J’étais fils de concierge, donc je vivais dans un univers totalement privé de culture et j’aurais pu rester comme ça. Mais j’étais un obsédé de culture, d’art, de peinture et je me suis fais mes humanités moi-même. J’avais un appétit féroce de connaissances et de beauté des choses ! Donc quelque part, il y a un truc que tu ne contrôles pas. Pour autant je ne crois pas à la réincarnation. Mais grâce à toutes ces rencontres, j’ai inventé un monde qui moi-même me dépasse totalement.

Avec le recul, quand je regarde mes albums aujourd’hui, je me dis que je suis complètement dingo. Jimmy Hendrix disait qu’il venait de la planète Mars, quelque part, moi aussi. [...] Quand je dessine, c’est comme si j’ouvrais une porte, je rentre dans mon univers. Et après quand j’ai fini de bosser, je referme cette porte et je redeviens un mec à peu près normal.

DRUILLET, INSPIRATION DE STAR WARS

Très vite considéré comme une légende vivante, l’artiste va alors avoir une influence majeure pour toute une génération en quête de nouvelles images, et pour un certain George Lucas.

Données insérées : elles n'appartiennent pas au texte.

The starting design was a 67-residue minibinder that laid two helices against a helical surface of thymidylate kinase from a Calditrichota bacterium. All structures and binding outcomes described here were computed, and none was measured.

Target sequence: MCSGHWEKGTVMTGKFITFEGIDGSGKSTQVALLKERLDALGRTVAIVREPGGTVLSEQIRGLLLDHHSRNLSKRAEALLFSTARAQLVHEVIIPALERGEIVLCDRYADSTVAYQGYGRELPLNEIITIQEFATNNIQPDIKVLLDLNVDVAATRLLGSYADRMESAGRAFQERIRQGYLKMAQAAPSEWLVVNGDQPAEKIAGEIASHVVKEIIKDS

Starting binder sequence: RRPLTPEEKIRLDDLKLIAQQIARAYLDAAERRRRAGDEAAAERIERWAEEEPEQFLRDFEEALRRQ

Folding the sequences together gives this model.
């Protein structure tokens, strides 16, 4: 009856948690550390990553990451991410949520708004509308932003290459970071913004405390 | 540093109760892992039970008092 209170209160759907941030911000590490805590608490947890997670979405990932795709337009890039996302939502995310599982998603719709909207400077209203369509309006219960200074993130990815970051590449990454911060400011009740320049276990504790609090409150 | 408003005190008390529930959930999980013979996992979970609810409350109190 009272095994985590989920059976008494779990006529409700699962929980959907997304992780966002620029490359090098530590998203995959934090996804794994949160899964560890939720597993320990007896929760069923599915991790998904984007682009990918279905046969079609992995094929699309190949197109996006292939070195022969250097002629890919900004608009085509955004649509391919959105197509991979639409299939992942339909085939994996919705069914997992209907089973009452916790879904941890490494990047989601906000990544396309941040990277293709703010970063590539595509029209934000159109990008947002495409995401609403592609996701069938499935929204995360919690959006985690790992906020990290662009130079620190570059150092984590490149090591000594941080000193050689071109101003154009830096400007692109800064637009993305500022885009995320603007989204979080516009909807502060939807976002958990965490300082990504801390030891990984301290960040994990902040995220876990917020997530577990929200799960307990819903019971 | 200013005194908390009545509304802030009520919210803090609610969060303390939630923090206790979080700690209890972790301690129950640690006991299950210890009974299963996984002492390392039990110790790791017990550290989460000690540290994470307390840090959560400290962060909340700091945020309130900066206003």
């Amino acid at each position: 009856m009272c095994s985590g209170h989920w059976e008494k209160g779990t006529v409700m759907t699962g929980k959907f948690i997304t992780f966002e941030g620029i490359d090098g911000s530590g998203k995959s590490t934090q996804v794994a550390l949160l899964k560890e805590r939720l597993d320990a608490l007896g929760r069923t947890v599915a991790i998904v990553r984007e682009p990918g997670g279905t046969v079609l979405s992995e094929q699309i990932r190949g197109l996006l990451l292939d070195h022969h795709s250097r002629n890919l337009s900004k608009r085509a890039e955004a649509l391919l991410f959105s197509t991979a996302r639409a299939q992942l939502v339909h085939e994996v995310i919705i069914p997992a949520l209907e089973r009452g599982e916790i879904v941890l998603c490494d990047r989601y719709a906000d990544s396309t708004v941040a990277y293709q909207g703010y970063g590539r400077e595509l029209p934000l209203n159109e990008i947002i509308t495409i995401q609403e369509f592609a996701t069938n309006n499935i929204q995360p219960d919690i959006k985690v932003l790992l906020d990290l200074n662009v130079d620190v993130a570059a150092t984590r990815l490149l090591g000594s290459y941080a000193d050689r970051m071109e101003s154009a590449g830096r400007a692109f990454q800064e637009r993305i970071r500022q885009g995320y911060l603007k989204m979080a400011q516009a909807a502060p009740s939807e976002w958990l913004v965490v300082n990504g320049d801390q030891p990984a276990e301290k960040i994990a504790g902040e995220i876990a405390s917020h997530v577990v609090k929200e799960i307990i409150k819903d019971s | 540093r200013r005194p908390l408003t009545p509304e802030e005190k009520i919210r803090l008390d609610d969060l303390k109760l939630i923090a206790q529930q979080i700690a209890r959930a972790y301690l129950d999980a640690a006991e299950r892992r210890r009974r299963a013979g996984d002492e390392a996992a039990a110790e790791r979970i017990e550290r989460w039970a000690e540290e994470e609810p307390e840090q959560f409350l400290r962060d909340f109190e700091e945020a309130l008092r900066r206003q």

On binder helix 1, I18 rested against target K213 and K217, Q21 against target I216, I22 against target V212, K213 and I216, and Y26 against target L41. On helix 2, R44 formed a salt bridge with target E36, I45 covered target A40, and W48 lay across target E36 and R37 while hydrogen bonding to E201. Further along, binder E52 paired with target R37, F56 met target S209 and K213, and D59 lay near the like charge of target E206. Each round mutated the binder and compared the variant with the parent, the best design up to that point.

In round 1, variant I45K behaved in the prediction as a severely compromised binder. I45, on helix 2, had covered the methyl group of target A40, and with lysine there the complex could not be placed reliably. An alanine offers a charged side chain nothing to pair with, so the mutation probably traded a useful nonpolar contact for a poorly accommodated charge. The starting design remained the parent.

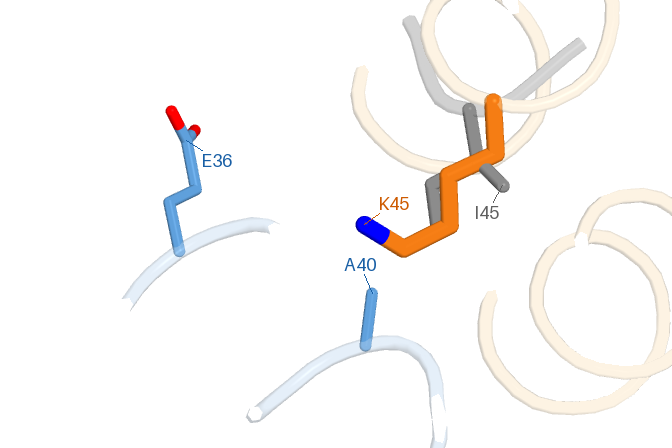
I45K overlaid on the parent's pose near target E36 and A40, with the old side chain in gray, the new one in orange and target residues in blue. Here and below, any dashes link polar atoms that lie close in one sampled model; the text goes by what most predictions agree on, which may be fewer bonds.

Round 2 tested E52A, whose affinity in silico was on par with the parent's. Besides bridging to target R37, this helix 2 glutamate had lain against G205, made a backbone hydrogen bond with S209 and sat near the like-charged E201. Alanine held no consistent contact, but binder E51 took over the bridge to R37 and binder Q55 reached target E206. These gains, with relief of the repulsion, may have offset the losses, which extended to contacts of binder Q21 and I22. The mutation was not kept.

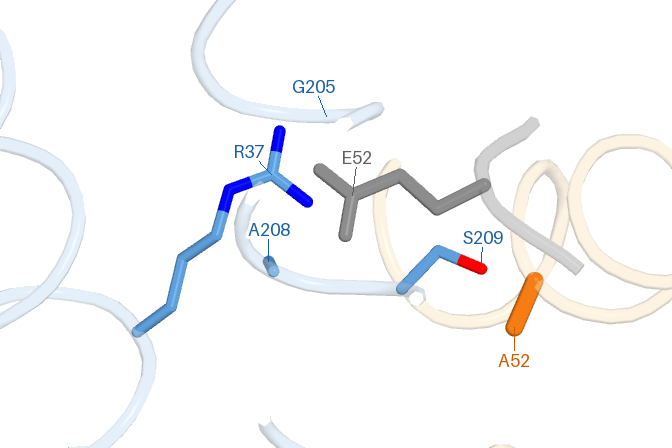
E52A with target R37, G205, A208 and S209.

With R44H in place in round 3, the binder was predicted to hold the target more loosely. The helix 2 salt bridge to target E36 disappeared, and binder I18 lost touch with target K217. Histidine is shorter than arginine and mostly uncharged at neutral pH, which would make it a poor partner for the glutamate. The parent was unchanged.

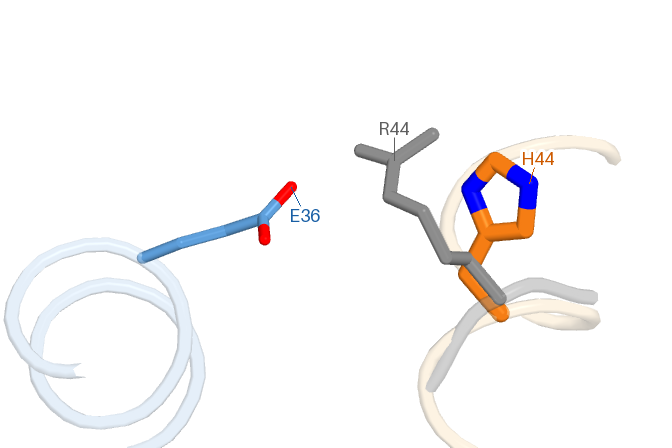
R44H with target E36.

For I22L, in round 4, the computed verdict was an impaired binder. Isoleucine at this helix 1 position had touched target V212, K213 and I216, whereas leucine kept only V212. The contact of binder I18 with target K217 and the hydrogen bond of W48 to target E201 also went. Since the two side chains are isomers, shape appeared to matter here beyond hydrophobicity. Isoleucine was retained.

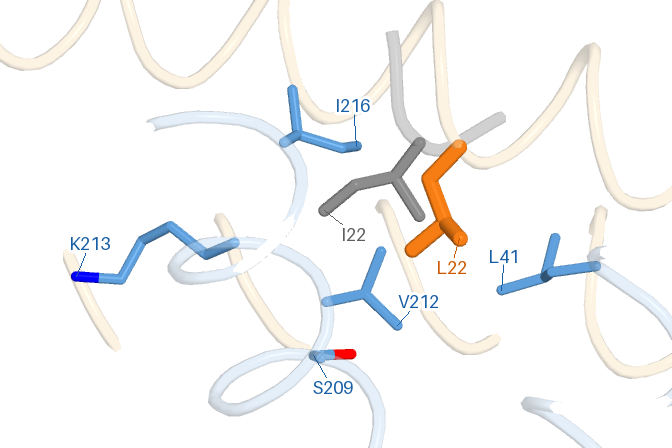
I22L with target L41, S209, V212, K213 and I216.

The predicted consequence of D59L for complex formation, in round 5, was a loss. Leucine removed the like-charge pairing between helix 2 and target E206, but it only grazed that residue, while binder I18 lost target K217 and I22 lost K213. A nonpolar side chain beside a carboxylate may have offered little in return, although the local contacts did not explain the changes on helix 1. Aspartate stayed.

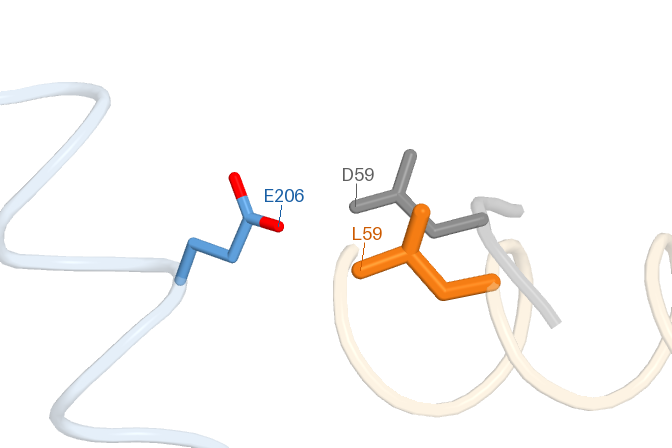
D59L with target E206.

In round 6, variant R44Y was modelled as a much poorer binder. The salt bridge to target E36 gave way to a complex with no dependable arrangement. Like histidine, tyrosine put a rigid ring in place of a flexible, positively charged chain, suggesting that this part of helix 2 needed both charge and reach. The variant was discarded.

Le réalisateur américain n’a d’ailleurs jamais caché son immense admiration pour Philippe Druillet, dont il s’est inspiré pour la création des univers tourmentés de Star Wars. Les deux hommes se connaissent, s’apprécient et ont collaboré ensemble à plusieurs reprises.

Lors de la dernière commande qu’il m’a faite, on m’a dit que je demandais trop d’argent. J’avais une dame très sympa au téléphone et je lui ai dit de dire à l’équipe de Lucasfilm que j’étais français : baguette de pain, béret basque, camembert ok, mais que j’avais besoin d’argent comme tout le monde. Le dessin était à 15 000 euros. Ce qui est correcte.

Mes côtes sont plus élevées. Et l’équipe me dit que c’est un honneur de travailler pour Star Wars ! Finalement, Lucas a arrangé le coup et il est intervenu personnellement. “Vous payez Druillet, point barre.” Et je leur ai fait un super truc. Quand tu es dans une usine à gaz comme Lucasfilm, tu ne peux pas tout contrôler. C’est juste impossible.